# Assignment
Read the records and gather each line that includes "response".

# Source data
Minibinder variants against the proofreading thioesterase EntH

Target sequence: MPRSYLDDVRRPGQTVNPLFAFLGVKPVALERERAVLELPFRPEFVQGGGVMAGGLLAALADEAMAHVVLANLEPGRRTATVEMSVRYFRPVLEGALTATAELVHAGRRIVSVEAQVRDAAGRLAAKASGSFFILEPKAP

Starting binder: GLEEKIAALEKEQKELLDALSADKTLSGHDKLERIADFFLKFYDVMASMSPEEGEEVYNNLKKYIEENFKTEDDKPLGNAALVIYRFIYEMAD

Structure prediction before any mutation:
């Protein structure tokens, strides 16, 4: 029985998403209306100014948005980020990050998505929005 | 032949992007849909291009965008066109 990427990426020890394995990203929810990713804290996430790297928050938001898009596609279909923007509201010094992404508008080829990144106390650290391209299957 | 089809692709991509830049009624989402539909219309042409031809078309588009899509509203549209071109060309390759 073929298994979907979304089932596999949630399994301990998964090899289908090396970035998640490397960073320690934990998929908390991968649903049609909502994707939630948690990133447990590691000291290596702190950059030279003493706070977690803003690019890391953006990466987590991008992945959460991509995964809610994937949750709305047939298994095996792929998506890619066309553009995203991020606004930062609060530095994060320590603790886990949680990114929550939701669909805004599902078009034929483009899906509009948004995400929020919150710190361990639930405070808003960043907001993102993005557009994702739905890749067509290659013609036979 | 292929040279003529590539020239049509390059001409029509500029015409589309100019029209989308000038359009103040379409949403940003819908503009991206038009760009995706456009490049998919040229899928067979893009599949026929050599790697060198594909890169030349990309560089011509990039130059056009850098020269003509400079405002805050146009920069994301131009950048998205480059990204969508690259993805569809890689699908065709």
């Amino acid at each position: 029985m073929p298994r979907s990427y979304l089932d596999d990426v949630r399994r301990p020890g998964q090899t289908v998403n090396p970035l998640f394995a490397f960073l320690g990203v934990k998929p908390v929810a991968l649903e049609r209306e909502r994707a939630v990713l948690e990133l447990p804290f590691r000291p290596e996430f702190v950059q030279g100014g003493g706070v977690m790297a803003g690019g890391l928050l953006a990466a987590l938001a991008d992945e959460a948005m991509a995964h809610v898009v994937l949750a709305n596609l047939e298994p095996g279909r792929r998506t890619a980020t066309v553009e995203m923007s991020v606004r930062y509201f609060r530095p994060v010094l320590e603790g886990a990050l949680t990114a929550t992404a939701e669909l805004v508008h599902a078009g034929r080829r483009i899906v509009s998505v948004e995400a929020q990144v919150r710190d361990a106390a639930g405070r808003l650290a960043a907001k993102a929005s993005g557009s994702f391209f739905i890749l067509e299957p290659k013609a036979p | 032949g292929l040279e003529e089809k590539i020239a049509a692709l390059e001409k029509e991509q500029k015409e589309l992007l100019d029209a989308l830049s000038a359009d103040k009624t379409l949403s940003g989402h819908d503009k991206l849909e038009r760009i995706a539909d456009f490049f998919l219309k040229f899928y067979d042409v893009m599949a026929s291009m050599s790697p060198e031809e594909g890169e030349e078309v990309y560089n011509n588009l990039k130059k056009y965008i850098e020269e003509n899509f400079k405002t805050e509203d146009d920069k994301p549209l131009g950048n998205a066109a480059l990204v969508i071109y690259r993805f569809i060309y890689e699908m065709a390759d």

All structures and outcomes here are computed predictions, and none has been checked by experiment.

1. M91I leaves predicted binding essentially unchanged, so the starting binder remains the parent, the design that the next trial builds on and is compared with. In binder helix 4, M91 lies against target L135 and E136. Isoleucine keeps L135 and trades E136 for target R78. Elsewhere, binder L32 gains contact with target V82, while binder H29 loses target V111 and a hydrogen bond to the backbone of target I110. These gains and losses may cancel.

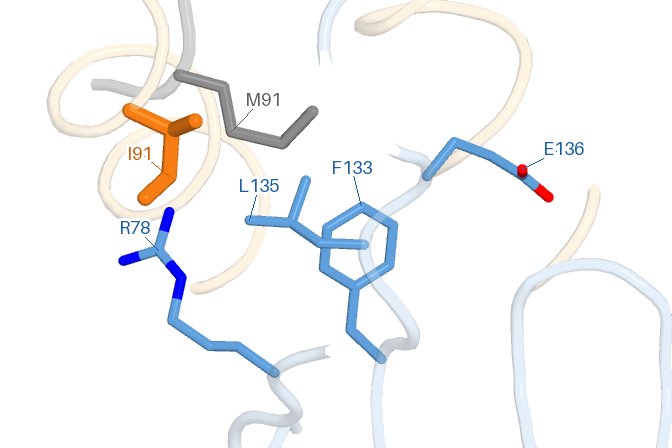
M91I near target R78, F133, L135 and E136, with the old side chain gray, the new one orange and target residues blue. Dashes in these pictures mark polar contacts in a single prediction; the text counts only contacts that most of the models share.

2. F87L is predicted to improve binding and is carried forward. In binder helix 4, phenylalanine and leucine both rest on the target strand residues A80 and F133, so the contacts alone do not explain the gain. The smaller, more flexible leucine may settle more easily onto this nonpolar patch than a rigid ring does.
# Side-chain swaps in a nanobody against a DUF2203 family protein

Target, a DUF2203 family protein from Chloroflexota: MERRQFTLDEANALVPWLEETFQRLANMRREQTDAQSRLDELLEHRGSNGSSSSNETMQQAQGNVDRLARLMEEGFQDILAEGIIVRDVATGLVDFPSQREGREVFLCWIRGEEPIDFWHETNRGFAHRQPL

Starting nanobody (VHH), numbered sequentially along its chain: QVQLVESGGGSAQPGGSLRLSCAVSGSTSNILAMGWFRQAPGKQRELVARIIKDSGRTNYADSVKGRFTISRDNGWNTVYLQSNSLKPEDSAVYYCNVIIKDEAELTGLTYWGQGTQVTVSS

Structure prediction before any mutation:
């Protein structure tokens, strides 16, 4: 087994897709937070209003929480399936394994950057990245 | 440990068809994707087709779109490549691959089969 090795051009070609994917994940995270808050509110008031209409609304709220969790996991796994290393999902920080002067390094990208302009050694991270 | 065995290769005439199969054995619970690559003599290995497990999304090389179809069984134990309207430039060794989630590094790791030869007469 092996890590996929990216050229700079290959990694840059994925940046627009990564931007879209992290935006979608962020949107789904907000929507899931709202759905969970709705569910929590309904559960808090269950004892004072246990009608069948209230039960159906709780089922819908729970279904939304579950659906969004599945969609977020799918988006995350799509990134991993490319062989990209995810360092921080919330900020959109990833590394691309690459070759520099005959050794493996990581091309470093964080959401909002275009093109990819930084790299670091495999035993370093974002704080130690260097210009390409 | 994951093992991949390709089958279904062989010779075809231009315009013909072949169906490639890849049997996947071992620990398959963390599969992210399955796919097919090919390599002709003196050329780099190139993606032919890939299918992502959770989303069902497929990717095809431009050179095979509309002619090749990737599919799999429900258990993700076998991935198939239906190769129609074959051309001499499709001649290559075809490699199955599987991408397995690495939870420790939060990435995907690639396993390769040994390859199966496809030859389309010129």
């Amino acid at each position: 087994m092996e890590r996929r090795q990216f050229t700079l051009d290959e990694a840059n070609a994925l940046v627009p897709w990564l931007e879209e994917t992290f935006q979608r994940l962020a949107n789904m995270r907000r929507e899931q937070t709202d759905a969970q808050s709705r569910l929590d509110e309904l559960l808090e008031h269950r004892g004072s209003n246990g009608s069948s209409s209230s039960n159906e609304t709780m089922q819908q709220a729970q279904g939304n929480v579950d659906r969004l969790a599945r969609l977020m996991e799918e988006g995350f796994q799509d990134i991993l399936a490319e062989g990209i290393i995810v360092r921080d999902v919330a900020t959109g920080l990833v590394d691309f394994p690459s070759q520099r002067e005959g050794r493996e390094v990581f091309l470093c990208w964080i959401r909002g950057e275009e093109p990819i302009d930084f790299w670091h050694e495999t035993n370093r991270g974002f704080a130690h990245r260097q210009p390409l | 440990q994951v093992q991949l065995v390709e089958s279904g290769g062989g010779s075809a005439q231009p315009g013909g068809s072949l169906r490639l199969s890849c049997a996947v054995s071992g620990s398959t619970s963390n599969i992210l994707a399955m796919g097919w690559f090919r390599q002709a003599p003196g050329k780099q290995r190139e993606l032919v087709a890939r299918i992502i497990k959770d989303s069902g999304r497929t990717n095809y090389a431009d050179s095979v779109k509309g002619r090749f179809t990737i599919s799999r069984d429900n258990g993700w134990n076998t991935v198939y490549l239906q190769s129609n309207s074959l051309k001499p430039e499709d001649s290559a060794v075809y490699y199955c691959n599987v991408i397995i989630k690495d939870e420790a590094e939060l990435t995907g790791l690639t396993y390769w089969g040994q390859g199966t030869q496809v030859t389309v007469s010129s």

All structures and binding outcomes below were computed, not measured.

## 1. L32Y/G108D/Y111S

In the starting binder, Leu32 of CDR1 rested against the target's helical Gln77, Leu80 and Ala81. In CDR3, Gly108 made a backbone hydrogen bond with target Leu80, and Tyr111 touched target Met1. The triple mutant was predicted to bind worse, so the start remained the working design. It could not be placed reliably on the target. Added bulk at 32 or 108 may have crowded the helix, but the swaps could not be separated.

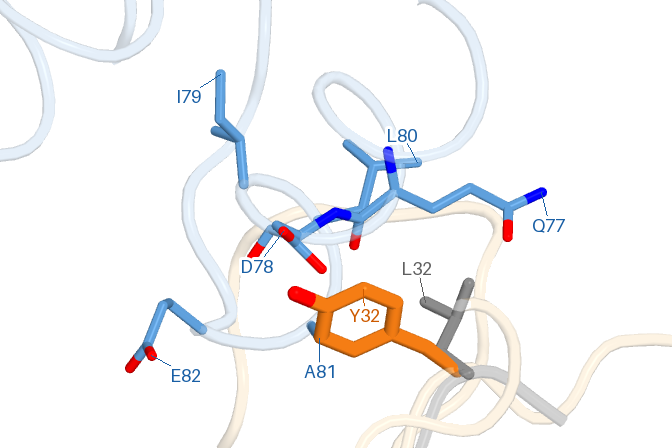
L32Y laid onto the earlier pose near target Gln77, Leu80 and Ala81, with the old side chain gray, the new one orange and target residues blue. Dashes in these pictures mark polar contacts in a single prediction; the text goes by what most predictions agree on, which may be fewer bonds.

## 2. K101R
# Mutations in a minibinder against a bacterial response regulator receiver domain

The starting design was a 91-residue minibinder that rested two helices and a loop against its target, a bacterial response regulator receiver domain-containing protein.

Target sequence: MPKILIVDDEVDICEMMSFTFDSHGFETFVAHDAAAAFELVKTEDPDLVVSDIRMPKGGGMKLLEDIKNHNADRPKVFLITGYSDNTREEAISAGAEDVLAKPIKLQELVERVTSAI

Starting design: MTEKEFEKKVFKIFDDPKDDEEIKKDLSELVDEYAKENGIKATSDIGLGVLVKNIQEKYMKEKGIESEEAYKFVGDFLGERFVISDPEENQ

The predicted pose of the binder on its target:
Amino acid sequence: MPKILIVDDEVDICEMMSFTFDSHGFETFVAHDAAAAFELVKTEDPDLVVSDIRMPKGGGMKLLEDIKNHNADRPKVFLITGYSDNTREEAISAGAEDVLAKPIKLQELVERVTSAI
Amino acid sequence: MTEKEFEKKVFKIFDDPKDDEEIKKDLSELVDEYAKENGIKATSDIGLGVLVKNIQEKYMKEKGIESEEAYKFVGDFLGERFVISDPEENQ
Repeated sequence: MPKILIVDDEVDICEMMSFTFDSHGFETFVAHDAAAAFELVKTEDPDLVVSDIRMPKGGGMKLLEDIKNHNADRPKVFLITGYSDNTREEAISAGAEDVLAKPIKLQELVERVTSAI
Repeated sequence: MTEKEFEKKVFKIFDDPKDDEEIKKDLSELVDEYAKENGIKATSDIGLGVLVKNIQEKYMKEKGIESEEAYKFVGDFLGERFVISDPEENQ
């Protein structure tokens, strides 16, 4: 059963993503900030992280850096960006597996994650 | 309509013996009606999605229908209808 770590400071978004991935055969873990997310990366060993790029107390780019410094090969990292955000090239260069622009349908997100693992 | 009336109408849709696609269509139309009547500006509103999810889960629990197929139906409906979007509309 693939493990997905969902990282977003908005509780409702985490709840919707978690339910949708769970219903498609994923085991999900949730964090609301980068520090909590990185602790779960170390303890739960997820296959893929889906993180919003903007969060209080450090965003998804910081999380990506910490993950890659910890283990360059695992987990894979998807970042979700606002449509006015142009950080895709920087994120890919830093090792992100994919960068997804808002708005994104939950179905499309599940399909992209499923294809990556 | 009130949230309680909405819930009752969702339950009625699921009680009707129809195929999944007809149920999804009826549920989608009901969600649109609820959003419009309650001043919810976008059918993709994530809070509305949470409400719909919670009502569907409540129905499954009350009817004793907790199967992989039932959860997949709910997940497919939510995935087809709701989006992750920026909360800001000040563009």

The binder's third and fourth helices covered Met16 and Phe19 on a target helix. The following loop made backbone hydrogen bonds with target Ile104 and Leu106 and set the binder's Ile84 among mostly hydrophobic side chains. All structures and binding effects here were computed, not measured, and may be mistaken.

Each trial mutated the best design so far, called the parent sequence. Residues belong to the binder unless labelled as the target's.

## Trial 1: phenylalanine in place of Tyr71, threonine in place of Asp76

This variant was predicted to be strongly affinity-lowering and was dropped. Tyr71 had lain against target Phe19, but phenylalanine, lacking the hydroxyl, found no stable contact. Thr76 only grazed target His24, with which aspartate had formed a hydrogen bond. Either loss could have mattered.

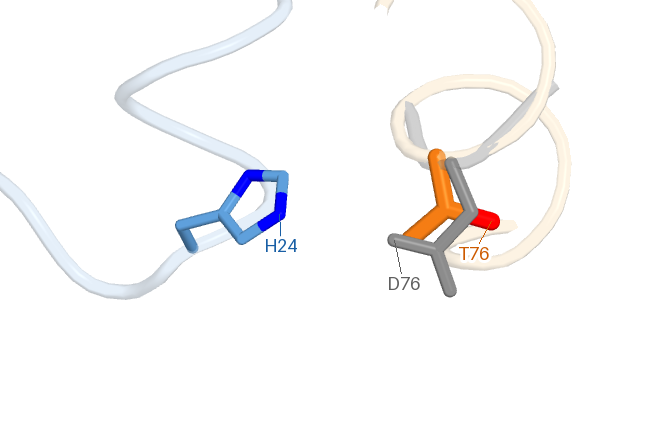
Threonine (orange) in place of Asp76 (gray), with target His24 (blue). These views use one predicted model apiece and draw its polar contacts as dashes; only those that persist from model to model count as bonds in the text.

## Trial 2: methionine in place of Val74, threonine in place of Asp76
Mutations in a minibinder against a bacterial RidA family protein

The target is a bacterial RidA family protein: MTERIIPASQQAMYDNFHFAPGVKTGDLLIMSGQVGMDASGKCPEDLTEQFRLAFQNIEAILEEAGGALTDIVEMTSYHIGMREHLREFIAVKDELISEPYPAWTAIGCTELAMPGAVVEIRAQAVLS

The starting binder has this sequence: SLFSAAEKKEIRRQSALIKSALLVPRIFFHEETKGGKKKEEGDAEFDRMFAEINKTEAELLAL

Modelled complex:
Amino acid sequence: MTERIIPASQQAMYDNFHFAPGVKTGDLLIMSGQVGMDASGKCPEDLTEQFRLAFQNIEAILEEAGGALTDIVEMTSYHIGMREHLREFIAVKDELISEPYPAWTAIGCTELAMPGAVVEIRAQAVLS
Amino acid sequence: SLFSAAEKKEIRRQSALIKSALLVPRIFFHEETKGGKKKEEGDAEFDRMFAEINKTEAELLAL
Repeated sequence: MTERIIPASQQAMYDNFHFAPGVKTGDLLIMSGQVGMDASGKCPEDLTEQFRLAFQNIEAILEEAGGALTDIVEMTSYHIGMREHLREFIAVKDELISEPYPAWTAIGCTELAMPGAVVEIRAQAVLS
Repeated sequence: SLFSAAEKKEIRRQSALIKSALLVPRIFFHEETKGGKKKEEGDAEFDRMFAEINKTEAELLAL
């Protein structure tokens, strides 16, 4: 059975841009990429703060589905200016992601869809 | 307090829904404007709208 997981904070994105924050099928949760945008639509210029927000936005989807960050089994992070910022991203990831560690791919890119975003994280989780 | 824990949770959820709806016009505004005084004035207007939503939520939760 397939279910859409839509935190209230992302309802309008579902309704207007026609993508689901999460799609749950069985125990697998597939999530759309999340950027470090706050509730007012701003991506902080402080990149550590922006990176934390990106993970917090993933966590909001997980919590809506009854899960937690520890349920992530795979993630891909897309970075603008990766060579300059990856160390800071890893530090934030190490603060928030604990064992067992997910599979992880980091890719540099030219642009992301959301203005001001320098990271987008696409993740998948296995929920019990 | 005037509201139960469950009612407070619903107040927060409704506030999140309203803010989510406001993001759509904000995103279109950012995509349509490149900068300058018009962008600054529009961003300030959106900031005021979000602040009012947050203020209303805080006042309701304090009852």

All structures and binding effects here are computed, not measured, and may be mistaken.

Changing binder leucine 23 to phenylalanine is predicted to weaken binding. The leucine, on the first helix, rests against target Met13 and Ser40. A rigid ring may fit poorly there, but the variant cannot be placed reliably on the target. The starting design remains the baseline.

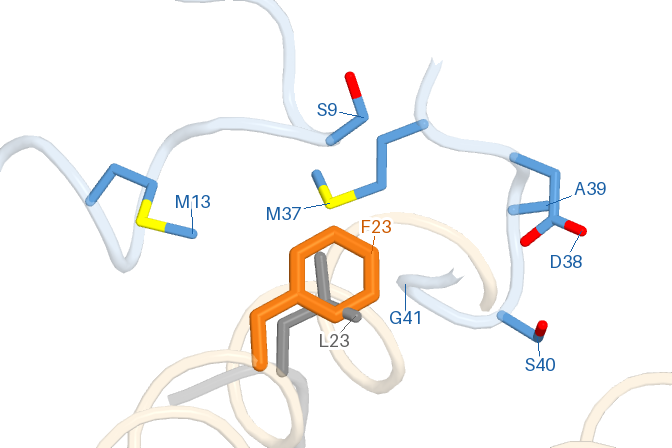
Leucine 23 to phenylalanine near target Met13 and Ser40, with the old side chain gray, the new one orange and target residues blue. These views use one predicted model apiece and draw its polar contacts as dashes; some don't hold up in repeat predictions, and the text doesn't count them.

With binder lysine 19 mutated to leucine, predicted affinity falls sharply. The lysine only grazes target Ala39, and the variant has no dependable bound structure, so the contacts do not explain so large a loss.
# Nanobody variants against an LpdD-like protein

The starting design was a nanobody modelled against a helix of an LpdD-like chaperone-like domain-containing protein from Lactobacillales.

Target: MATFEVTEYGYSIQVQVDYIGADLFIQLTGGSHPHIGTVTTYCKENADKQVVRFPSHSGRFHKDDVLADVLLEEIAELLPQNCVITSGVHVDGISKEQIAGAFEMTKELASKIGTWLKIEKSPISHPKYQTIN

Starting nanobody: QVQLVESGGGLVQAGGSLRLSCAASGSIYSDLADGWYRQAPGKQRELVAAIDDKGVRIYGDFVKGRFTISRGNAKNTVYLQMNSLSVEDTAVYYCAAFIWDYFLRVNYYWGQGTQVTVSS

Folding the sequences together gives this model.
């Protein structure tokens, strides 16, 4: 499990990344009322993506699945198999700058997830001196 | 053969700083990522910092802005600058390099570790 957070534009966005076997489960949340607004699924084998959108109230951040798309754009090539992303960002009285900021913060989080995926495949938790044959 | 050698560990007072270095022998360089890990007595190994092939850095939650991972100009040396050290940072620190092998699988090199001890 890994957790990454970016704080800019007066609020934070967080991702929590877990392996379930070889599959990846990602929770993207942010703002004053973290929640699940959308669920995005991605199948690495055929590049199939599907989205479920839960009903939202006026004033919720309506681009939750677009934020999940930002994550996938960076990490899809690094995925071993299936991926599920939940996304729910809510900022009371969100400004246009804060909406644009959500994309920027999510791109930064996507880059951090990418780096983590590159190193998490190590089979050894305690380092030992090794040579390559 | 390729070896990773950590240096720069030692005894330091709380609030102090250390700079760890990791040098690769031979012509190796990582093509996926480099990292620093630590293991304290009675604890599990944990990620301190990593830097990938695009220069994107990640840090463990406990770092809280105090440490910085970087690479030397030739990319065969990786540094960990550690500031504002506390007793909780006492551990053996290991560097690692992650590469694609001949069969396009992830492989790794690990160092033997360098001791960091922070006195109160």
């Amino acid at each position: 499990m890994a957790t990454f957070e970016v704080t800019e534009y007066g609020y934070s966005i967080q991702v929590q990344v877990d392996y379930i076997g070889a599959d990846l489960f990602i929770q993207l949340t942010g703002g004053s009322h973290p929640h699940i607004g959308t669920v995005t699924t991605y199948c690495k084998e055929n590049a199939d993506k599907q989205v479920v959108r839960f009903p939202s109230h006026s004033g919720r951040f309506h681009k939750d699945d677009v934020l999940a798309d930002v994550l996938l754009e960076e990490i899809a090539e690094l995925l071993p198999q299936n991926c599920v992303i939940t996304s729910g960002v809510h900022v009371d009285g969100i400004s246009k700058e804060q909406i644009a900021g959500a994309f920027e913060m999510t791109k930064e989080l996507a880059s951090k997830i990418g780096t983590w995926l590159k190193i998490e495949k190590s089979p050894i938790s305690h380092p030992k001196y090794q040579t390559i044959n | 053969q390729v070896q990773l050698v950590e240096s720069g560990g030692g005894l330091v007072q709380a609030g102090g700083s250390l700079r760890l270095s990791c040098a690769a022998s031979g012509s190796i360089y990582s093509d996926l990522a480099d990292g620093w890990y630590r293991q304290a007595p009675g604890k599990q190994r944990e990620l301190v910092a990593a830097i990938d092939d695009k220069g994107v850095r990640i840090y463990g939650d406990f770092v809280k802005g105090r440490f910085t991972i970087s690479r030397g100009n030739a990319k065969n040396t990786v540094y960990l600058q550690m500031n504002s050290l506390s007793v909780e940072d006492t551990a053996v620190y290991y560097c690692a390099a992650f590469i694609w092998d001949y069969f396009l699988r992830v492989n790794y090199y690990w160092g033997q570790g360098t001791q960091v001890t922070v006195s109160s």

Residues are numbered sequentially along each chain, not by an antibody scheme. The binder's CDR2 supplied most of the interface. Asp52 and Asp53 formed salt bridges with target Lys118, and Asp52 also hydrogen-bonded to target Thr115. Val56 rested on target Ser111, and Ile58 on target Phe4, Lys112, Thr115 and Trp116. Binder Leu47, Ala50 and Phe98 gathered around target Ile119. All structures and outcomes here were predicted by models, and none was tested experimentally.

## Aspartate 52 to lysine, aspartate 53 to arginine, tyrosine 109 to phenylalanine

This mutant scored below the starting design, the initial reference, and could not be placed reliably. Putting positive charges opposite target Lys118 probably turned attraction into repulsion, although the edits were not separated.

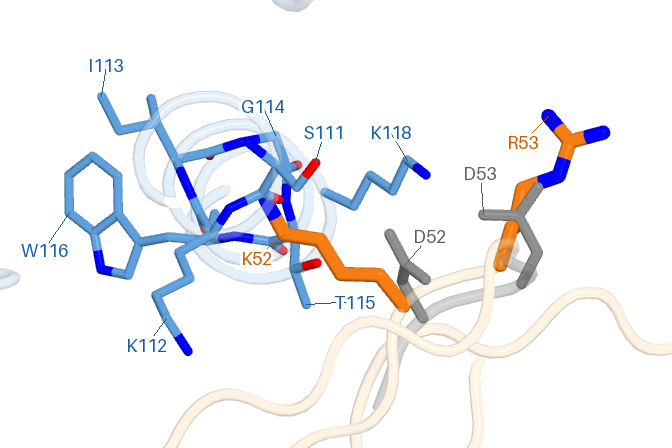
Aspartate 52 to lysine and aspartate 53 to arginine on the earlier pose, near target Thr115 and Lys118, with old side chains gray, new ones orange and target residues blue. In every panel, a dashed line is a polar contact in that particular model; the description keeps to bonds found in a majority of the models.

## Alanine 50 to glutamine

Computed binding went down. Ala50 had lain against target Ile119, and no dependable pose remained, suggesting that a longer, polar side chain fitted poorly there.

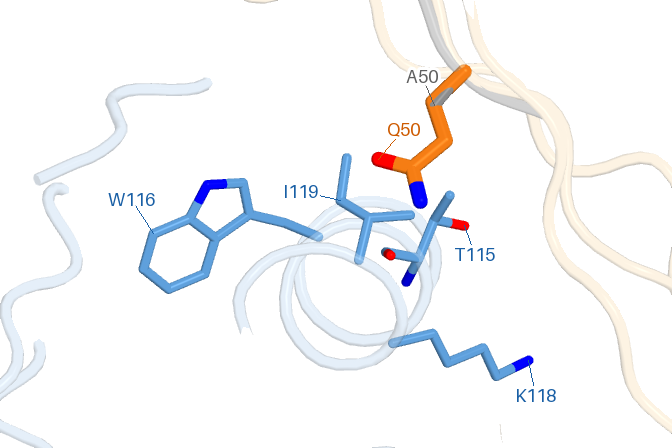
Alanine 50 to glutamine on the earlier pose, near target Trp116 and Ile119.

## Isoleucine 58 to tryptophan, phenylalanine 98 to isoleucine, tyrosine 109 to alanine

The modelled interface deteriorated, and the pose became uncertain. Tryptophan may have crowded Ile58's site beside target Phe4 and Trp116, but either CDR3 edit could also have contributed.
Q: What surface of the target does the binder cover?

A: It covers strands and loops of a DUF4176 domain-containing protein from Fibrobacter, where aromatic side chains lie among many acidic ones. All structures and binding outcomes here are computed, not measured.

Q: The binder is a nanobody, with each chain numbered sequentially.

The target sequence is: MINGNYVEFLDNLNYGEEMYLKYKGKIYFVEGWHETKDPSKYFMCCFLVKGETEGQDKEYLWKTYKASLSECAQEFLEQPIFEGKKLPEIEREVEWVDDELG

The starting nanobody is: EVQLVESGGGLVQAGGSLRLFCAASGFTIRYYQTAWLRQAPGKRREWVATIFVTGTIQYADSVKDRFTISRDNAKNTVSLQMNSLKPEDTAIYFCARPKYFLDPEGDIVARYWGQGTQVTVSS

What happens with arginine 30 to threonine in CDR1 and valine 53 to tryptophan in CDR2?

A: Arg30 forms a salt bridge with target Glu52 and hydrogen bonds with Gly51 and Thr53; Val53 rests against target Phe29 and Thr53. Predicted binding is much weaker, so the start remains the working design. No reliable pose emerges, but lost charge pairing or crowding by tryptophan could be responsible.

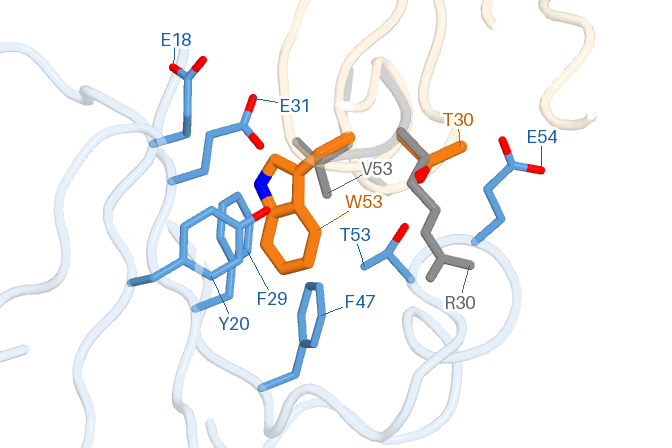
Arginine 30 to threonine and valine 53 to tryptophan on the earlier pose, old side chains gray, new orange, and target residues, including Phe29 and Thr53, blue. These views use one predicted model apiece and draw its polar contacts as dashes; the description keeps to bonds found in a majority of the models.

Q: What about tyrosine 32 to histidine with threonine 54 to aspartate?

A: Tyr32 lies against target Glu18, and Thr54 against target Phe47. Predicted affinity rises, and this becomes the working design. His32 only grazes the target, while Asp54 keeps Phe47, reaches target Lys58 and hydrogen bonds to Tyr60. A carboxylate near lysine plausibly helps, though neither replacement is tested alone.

# Answer for this exercise
# Mutations in a minibinder against a bacterial response regulator receiver domain
The starting design was a 91-residue minibinder that rested two helices and a loop against its target, a bacterial response regulator receiver domain-containing protein.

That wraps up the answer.